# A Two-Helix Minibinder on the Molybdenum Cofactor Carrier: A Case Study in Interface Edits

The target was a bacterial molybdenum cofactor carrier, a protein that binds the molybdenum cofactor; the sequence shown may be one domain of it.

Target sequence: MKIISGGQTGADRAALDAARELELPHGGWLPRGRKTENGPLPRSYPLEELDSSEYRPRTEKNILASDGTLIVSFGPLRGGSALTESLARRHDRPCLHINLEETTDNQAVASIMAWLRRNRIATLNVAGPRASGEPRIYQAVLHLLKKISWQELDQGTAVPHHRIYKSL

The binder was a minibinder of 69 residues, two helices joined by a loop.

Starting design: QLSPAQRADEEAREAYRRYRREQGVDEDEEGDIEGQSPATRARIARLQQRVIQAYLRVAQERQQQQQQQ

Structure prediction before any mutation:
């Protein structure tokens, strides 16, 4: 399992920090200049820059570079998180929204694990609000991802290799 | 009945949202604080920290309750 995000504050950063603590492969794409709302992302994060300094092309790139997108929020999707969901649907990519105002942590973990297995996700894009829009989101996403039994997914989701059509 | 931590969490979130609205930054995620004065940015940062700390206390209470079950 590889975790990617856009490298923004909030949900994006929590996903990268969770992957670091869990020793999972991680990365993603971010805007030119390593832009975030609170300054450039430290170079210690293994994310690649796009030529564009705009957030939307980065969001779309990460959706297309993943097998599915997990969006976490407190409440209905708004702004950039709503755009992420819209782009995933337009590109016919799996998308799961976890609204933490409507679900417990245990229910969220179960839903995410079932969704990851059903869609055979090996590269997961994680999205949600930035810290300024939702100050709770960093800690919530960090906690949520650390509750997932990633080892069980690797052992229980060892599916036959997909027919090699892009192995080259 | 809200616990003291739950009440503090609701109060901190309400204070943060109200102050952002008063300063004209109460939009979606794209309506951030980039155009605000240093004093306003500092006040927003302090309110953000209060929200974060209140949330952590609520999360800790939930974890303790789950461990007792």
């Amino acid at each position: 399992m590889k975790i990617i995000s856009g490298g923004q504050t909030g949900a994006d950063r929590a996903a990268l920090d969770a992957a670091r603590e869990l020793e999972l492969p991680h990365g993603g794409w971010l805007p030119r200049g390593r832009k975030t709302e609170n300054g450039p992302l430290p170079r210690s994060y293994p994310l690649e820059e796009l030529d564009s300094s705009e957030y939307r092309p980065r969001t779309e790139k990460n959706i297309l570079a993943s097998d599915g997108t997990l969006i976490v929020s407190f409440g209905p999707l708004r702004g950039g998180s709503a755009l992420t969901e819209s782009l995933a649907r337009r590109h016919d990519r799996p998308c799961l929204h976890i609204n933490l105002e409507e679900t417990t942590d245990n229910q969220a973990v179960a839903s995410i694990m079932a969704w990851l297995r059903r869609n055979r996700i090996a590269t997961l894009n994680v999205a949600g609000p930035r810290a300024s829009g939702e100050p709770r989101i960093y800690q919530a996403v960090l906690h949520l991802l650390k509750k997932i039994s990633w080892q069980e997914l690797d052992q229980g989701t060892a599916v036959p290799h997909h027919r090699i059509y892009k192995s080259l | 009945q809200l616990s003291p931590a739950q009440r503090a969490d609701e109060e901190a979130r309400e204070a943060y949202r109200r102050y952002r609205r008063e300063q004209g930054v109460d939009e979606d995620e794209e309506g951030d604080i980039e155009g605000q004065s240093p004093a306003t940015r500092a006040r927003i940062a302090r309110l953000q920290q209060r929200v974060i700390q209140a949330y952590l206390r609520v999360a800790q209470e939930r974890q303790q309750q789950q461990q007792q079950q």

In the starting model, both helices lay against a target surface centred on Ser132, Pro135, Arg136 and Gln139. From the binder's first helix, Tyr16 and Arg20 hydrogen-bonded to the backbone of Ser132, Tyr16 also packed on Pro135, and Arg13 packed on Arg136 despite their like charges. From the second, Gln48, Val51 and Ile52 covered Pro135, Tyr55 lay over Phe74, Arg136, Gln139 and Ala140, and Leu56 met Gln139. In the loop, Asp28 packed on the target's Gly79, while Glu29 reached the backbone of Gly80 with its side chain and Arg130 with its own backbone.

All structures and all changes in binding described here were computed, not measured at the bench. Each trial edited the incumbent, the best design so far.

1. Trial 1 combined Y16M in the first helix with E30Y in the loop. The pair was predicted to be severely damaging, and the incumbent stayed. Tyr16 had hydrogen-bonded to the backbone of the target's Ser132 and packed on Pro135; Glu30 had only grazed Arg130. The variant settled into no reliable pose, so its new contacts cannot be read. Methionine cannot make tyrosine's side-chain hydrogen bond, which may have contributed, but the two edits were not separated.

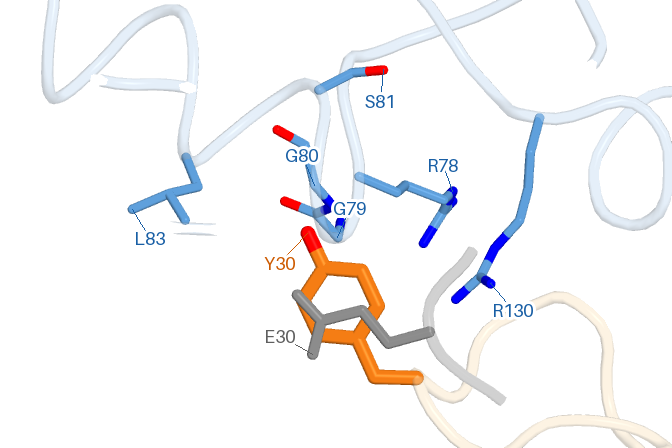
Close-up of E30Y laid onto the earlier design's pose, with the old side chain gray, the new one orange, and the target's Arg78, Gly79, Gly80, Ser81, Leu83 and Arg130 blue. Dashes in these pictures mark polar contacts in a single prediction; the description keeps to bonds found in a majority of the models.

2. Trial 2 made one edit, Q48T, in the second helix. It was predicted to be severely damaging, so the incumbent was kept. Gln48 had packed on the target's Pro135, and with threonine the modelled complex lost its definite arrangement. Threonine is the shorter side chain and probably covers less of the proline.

::::::::::

**WORK INSTRUCTIONS:**
Each line above that carries the string "prediction" has to be returned.

**REPLY TO THE TASK:**
Structure prediction before any mutation:
Close-up of E30Y laid onto the earlier design's pose, with the old side chain gray, the new one orange, and the target's Arg78, Gly79, Gly80, Ser81, Leu83 and Arg130 blue. Dashes in these pictures mark polar contacts in a single prediction; the description keeps to bonds found in a majority of the models.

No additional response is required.